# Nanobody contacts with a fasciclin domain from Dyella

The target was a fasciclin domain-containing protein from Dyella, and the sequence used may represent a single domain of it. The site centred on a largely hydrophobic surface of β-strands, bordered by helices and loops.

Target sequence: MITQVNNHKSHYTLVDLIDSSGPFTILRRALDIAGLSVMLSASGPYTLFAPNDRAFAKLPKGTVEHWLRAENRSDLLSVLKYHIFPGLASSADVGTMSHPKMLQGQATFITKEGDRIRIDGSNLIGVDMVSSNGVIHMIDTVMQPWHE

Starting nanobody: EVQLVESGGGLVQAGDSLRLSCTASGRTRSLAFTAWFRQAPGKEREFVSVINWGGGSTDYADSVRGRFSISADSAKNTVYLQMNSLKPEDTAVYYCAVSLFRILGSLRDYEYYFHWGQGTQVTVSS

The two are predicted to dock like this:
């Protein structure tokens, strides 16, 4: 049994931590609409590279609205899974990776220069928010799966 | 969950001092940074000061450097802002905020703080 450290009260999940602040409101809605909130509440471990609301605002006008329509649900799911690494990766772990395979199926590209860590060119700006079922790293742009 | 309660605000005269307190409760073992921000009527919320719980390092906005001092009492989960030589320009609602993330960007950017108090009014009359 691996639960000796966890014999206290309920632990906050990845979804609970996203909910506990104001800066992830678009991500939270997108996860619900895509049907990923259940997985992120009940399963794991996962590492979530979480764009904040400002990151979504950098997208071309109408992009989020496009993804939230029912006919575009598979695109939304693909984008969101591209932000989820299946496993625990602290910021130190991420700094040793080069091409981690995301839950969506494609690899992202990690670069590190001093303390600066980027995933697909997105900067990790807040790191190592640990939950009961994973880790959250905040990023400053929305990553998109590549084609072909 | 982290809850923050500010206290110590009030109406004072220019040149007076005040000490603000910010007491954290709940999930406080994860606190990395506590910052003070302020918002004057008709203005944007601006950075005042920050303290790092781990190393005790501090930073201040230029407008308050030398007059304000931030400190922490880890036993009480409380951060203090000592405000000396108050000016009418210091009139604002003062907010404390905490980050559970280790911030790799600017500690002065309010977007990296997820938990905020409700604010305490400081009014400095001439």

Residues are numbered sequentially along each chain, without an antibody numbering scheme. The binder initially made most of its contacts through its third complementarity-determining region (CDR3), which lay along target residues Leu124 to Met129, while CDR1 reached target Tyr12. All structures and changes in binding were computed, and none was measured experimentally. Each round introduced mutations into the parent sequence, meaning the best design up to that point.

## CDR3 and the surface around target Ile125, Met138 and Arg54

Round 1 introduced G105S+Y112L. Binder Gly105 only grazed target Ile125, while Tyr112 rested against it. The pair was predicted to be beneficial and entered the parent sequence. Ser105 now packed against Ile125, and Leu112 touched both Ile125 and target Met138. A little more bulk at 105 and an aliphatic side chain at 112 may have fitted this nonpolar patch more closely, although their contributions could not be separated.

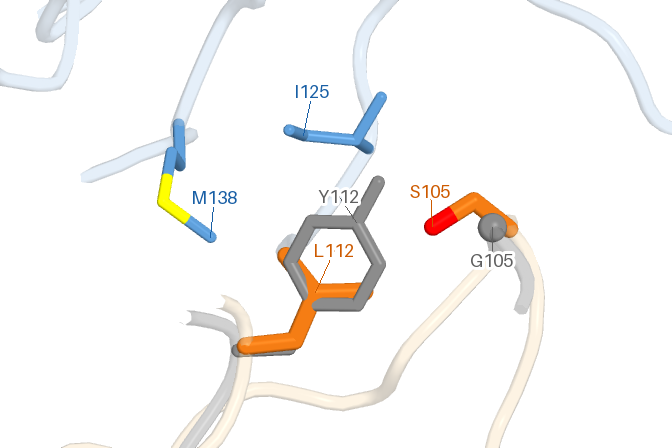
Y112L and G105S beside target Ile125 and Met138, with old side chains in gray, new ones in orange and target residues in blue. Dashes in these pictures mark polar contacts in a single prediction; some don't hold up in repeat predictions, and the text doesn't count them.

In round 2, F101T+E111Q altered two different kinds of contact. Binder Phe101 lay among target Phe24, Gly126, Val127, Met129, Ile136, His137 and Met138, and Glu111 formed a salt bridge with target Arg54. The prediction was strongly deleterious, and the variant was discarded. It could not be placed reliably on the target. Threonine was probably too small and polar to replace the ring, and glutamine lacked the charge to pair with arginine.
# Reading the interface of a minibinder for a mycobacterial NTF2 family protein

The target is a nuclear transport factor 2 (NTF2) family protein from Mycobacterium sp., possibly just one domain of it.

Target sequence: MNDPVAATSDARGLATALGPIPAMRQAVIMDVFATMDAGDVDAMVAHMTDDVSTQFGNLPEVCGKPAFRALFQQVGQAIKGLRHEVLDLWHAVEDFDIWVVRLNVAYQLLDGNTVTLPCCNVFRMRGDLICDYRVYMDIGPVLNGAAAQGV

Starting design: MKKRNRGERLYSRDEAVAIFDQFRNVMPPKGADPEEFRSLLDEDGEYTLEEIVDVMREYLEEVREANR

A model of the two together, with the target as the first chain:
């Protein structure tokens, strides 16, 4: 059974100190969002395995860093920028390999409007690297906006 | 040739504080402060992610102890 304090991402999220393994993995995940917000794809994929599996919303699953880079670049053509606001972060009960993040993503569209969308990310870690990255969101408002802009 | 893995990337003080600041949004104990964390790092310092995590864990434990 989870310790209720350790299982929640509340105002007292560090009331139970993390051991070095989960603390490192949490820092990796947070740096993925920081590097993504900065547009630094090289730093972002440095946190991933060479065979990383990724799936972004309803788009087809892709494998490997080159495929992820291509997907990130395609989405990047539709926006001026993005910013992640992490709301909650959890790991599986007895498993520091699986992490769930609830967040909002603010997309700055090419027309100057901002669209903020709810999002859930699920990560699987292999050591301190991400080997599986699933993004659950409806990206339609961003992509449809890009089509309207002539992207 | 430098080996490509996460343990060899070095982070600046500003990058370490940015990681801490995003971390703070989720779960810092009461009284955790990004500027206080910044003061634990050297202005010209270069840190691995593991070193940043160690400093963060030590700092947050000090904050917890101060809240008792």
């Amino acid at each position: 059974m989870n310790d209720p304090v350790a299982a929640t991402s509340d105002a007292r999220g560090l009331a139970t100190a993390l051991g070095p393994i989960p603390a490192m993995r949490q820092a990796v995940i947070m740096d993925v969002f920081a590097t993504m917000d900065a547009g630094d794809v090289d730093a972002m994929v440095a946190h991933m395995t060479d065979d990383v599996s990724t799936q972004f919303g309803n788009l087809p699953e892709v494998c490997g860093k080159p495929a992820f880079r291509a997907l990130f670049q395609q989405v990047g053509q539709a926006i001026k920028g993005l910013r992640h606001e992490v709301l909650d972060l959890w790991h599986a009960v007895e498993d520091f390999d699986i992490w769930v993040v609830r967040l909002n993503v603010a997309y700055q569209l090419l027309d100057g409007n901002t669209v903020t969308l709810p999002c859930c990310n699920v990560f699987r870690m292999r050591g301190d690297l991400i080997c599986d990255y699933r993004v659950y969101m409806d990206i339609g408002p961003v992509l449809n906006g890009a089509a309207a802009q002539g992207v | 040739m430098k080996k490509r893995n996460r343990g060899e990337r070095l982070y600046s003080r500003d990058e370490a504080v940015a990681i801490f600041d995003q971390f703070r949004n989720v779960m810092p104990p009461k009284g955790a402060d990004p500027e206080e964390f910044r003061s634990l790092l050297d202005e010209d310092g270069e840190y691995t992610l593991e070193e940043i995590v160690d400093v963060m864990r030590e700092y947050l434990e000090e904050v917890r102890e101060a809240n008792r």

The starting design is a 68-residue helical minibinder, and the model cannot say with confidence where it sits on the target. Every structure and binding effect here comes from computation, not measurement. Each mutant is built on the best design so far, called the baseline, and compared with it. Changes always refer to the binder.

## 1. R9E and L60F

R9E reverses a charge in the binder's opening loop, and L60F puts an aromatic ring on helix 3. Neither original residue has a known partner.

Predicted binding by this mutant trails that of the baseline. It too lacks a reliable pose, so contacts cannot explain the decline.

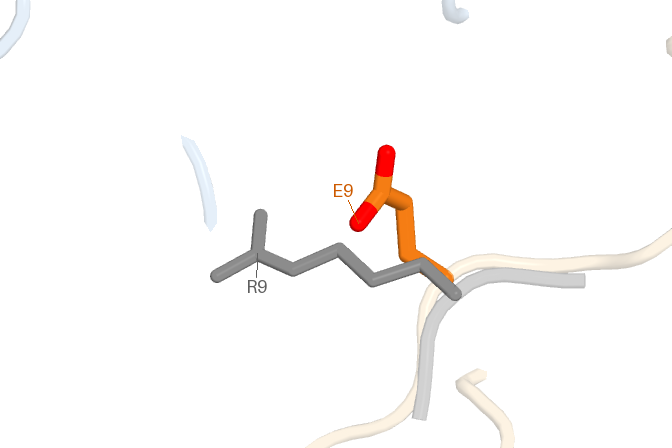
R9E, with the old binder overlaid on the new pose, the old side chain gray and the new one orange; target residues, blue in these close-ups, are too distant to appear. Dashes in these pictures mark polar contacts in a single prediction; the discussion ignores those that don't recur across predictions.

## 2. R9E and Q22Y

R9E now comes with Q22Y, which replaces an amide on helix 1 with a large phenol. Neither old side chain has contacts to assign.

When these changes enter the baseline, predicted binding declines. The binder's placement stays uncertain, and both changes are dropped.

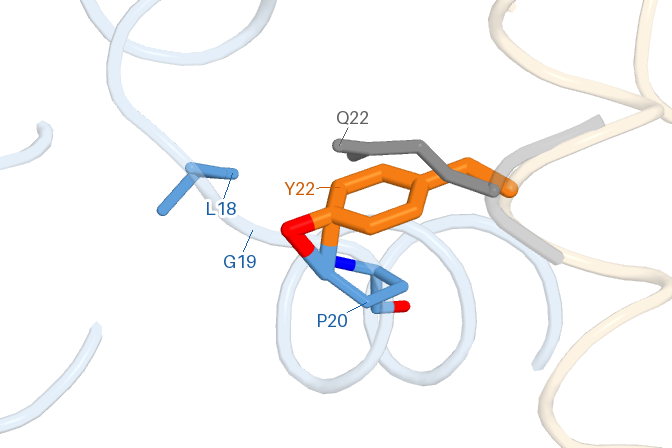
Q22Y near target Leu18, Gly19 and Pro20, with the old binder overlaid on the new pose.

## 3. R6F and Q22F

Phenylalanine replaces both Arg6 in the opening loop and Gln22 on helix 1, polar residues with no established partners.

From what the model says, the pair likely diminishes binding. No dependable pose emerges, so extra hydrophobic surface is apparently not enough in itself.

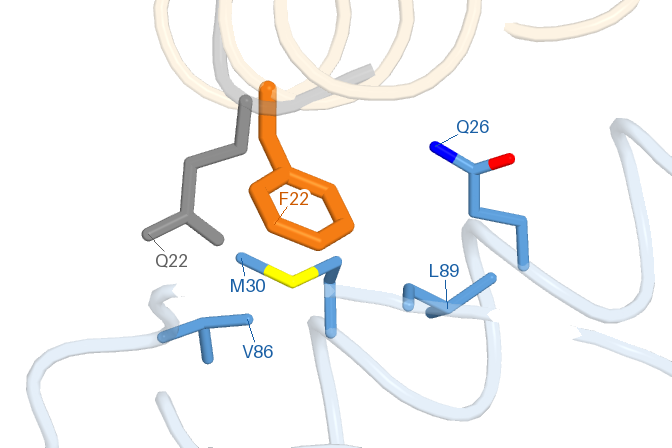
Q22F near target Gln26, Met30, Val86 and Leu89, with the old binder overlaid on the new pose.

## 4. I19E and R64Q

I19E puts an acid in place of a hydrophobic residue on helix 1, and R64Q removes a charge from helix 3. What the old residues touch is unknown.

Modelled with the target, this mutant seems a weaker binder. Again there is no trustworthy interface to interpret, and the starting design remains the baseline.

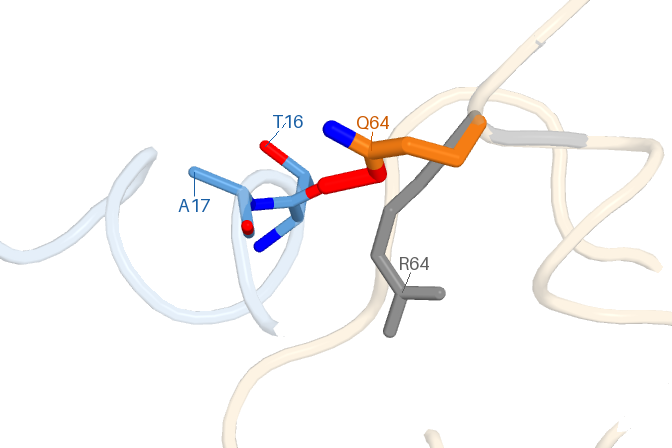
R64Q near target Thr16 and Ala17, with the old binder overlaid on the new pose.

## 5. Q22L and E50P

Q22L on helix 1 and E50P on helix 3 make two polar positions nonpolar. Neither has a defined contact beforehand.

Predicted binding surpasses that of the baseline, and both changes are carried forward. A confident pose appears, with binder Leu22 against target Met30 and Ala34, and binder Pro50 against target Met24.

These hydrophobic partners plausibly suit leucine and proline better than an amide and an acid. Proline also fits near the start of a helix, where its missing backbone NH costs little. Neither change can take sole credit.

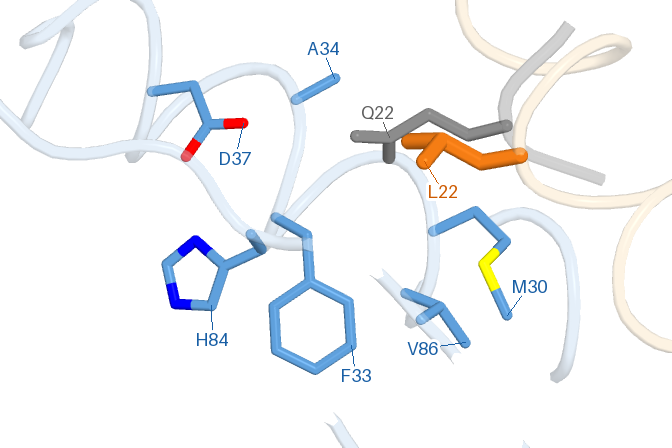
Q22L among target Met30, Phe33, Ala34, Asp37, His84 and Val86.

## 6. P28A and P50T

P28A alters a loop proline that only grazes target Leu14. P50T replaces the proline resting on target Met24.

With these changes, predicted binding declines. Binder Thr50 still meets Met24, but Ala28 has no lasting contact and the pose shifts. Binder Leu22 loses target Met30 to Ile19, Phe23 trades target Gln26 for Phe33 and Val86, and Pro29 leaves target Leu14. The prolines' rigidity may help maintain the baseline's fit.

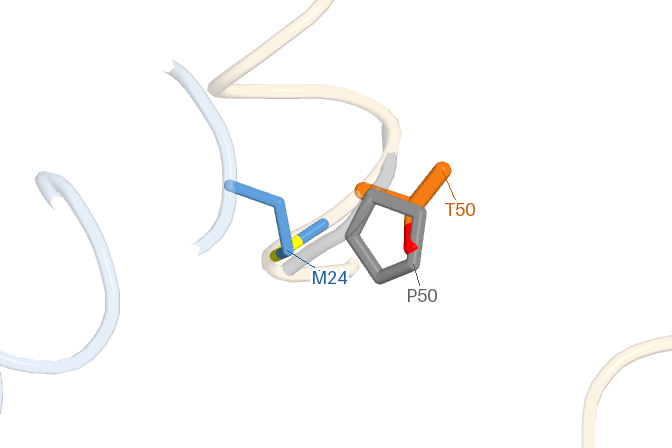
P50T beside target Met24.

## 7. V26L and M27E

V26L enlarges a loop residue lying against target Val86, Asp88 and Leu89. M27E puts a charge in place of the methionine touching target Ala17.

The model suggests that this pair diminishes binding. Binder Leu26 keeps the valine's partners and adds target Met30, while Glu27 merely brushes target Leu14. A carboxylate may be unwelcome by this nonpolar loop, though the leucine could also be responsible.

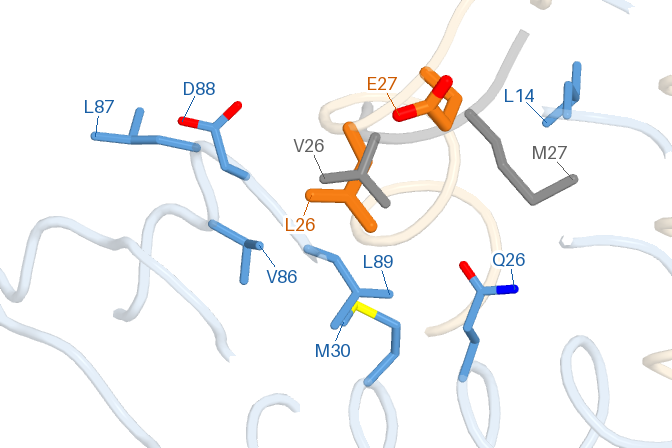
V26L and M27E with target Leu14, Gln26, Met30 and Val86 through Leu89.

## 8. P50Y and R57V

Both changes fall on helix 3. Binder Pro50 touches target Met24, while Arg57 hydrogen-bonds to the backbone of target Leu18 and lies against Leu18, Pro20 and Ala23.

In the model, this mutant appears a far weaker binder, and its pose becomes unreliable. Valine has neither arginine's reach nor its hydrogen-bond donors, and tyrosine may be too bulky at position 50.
***
Please restate word for word each line from the one containing "With these changes, predicted" to the end of the data above, without the pictures.

With these changes, predicted binding declines. Binder Thr50 still meets Met24, but Ala28 has no lasting contact and the pose shifts. Binder Leu22 loses target Met30 to Ile19, Phe23 trades target Gln26 for Phe33 and Val86, and Pro29 leaves target Leu14. The prolines' rigidity may help maintain the baseline's fit.

P50T beside target Met24.

## 7. V26L and M27E

V26L enlarges a loop residue lying against target Val86, Asp88 and Leu89. M27E puts a charge in place of the methionine touching target Ala17.

The model suggests that this pair diminishes binding. Binder Leu26 keeps the valine's partners and adds target Met30, while Glu27 merely brushes target Leu14. A carboxylate may be unwelcome by this nonpolar loop, though the leucine could also be responsible.

V26L and M27E with target Leu14, Gln26, Met30 and Val86 through Leu89.

## 8. P50Y and R57V

Both changes fall on helix 3. Binder Pro50 touches target Met24, while Arg57 hydrogen-bonds to the backbone of target Leu18 and lies against Leu18, Pro20 and Ala23.

In the model, this mutant appears a far weaker binder, and its pose becomes unreliable. Valine has neither arginine's reach nor its hydrogen-bond donors, and tyrosine may be too bulky at position 50.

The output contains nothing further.